Russia’s efforts to sow discord in NATO mirror its attempts to divide the European Union. In eastern Europe, Russia funds anti-EU political parties and uses its Russian-language television channels to support them. A Russian bank has provided loans to France’s anti-immigrant National Front; Russian groups supported French conservatives’ campaign against legalising gay marriage. In Germany, Russian propagandists cooked up a media frenzy over a bogus sexual assault to foment discord over Muslim immigration. In 2015 Russia even hosted a “separatists’ convention” in Moscow, attended by secessionists from Northern Ireland and Catalonia (and Hawaii). The goal is to render the West too divided to respond to Russian aggression, as it did by imposing sanctions over Ukraine.

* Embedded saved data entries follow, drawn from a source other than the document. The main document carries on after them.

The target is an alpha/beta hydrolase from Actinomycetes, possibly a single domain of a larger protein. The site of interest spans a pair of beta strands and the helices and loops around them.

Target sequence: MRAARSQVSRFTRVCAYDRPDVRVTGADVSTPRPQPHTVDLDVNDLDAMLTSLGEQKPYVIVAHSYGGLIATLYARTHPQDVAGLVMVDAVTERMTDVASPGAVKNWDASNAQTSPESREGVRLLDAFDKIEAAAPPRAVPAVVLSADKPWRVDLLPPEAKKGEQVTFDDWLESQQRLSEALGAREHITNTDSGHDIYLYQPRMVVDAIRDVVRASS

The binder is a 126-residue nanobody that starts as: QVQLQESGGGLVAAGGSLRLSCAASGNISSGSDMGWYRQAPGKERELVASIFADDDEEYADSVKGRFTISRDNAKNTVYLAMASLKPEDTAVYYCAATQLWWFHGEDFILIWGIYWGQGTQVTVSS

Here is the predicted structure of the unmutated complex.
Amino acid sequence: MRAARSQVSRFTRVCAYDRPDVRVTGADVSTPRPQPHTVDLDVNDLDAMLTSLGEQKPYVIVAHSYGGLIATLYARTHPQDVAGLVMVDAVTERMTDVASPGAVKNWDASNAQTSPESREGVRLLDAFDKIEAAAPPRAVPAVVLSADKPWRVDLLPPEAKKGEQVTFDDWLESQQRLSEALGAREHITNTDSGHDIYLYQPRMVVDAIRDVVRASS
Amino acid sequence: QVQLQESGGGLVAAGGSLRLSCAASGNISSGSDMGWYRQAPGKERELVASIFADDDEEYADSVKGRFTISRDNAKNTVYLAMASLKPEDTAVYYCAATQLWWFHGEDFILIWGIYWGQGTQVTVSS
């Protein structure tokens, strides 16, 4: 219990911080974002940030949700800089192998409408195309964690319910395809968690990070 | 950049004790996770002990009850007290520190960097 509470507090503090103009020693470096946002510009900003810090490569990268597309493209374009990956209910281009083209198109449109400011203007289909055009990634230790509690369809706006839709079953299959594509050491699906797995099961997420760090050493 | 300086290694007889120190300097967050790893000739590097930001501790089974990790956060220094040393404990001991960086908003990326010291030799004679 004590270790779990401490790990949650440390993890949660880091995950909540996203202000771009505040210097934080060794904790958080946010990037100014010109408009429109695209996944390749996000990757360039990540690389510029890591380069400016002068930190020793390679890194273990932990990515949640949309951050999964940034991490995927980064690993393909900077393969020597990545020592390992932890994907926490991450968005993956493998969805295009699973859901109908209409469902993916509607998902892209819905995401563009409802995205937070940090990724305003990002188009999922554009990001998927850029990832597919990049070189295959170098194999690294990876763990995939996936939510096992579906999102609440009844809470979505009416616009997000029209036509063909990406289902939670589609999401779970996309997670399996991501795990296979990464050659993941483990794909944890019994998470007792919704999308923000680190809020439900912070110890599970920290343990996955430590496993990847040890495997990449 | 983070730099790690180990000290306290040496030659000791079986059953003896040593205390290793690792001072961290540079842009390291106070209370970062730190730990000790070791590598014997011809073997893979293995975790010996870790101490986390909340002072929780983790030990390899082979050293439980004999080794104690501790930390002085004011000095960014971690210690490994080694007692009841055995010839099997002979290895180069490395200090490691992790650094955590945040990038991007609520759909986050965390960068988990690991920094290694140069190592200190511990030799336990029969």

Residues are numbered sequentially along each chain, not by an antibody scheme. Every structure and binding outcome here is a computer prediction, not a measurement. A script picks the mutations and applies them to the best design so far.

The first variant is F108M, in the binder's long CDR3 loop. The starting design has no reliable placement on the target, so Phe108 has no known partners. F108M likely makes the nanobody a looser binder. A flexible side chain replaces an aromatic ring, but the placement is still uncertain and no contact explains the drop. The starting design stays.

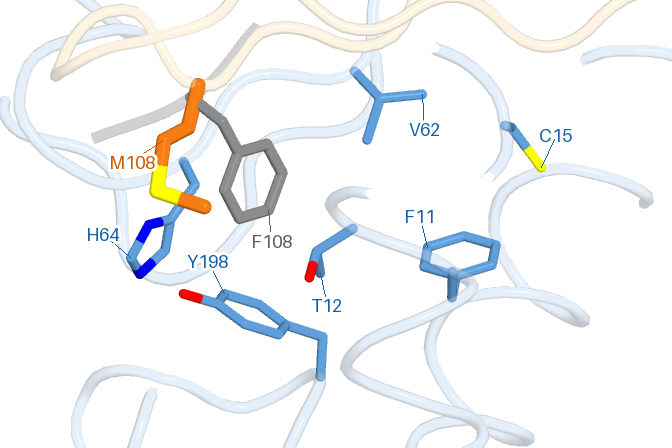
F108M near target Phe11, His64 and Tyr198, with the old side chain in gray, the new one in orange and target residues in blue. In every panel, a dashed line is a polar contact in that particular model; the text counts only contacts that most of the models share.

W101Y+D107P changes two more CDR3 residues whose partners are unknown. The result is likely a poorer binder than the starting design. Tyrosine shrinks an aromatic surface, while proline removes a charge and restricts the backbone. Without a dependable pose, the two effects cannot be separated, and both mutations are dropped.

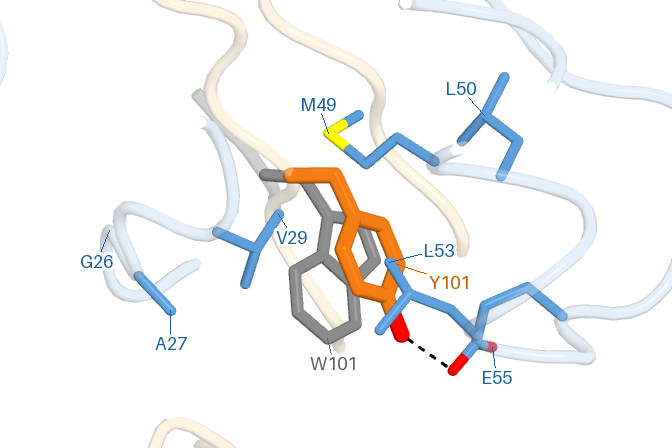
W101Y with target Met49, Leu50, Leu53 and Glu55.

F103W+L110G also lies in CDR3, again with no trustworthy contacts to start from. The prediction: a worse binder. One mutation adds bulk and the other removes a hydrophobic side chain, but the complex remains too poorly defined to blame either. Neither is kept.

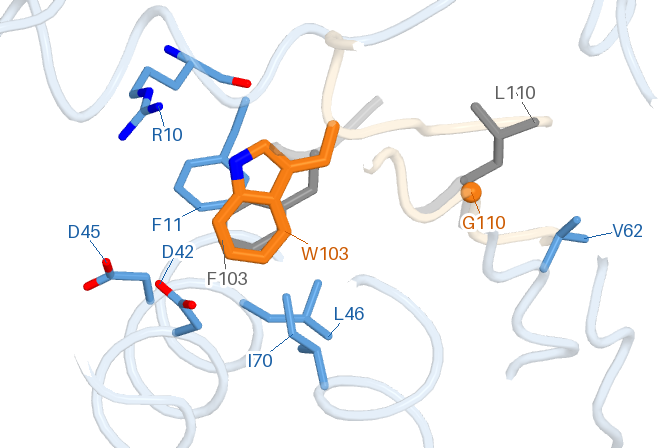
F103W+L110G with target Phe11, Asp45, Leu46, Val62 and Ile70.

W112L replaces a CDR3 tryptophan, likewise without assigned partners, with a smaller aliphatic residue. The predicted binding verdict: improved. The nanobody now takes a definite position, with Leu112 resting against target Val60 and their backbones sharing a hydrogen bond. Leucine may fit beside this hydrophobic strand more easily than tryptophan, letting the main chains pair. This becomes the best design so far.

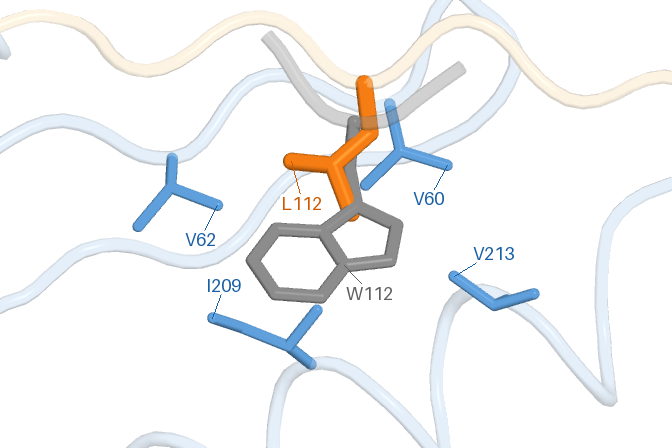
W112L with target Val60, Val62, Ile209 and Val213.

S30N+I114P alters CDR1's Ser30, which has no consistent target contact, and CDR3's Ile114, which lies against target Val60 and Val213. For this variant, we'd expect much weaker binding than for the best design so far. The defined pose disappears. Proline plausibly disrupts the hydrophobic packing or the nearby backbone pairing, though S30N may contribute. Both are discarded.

America and the EU struggle to cope with these tactics. But one might have hoped that the IOC, of all international bodies, would respond firmly to Russian rule-breaking. Sport is nothing without rules; permitting cheating risks destroying the whole enterprise. Yet even in the face of a state-run doping programme affecting hundreds of athletes, the IOC would not ban the Russians entirely, but instead kicked the issue down to the governing bodies of individual sports. Russia trumpeted this as proof that the doping was a matter of a few bad apples and the investigation an American-led witch-hunt.
Western governments and voters may not be able to stop Russia from hacking politicians’ servers, spreading disinformation or assigning intelligence officers to unscrew the lids on urine samples. But they can stop Russia from pitting them against each other. Mr Putin is exploiting Western democracies’ divisions for his own ends. They should not let him.